Assalamualaikum Ramadhan
Namamu menggetarkan jiwa
Hari-harimu mengajarkanku arti bersabar
Perisai  kerasnya dunia
Dari kelamnya hati, bermuram durja
Jiwa nelangsa  yang terlalu berharap pada dunia

Nabintang Libra


"Dul, gak pulang ke Banten? Sahur pertama bareng keluarga!" ucap Jodi dari dapur.

"Kamu gak kangen sama adikmu Mirna, Dul!" lanjutnya.

Tidak ada jawaban. Dul hanya menatap kosong ke arah dapur yang tidak memiliki daun pintu.

"Lebih baik pulang, Dul. Tengok kabar adikmu!" Jodi memberikan semangkuk mie dan sepiring nasi di atas pangkuan Dul, yang sedari tadi sedang melamun.

"Habiskan nasinya, yak, Dul!" serunya,  sembari menarik kursi yang terbuat dari rotan untuk dia duduki.

"Bang, kenapa nasinya sebanyak ini?

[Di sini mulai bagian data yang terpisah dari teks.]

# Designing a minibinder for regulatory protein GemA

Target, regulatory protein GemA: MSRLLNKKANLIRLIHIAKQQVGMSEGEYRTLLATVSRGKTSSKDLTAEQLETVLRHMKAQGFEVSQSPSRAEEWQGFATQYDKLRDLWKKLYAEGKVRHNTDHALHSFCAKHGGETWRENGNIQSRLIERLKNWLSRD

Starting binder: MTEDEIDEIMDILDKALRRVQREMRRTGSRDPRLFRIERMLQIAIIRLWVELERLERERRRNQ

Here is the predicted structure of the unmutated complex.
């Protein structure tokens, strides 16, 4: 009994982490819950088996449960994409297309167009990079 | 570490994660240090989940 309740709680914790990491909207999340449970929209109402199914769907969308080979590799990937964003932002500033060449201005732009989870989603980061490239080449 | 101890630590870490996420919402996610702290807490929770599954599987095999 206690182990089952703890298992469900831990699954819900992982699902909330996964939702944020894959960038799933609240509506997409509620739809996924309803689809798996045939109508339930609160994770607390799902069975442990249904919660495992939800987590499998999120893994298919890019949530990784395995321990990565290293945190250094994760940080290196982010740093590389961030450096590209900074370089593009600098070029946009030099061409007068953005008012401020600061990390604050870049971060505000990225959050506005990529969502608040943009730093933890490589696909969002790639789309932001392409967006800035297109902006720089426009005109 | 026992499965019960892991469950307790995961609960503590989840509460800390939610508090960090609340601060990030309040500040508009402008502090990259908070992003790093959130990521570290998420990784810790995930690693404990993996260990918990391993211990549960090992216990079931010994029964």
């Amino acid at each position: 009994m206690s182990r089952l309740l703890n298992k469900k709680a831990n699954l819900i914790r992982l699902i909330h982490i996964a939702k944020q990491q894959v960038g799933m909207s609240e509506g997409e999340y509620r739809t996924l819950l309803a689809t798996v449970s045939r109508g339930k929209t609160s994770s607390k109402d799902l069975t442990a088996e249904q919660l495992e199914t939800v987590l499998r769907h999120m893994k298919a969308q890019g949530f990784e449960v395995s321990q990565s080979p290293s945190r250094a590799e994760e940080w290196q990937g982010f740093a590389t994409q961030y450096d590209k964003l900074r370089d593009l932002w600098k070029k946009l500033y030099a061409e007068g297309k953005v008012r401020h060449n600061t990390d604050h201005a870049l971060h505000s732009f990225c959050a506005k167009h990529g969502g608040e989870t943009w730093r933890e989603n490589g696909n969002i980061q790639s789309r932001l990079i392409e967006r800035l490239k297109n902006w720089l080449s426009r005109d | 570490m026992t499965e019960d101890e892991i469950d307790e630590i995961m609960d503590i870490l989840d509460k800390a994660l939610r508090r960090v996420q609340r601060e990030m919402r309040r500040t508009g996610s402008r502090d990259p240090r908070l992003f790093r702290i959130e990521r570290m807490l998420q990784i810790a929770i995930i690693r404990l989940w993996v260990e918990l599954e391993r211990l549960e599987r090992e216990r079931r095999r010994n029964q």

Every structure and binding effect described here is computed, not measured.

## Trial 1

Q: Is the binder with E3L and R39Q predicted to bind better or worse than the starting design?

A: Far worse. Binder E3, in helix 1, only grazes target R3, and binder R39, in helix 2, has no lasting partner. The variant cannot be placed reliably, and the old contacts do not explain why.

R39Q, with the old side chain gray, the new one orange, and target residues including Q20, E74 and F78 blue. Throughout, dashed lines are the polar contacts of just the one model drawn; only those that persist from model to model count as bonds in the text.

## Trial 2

Mie saja sudah cukup, Bang!" Dul memandangi nasinya lekat-lekat.

Jodi, geram menatapnya. " Dul, jangan coba-coba mengalihkan topik pembicaraanku!"

"Yang mana, Bang?" Suapan nasi pertama nyaris melintas sempurna ke mulutnya. tapi, Jodi menepisnya.

Dul menarik napas panjang mendapat perbuatan Jodi. "Aku tidak mau pulang ke Banten, Bang. Lagi pula kemarin Mirna menelpon, dia bilang baik-baik saja!"

"Tapi,  kan adikmu itu hanya menumpang pada bibimu, manalah tau dia sedang sakit atau sedang merindukan abangnya. Kau jangan memikirkan dirimu sendiri, kasihan Mirna."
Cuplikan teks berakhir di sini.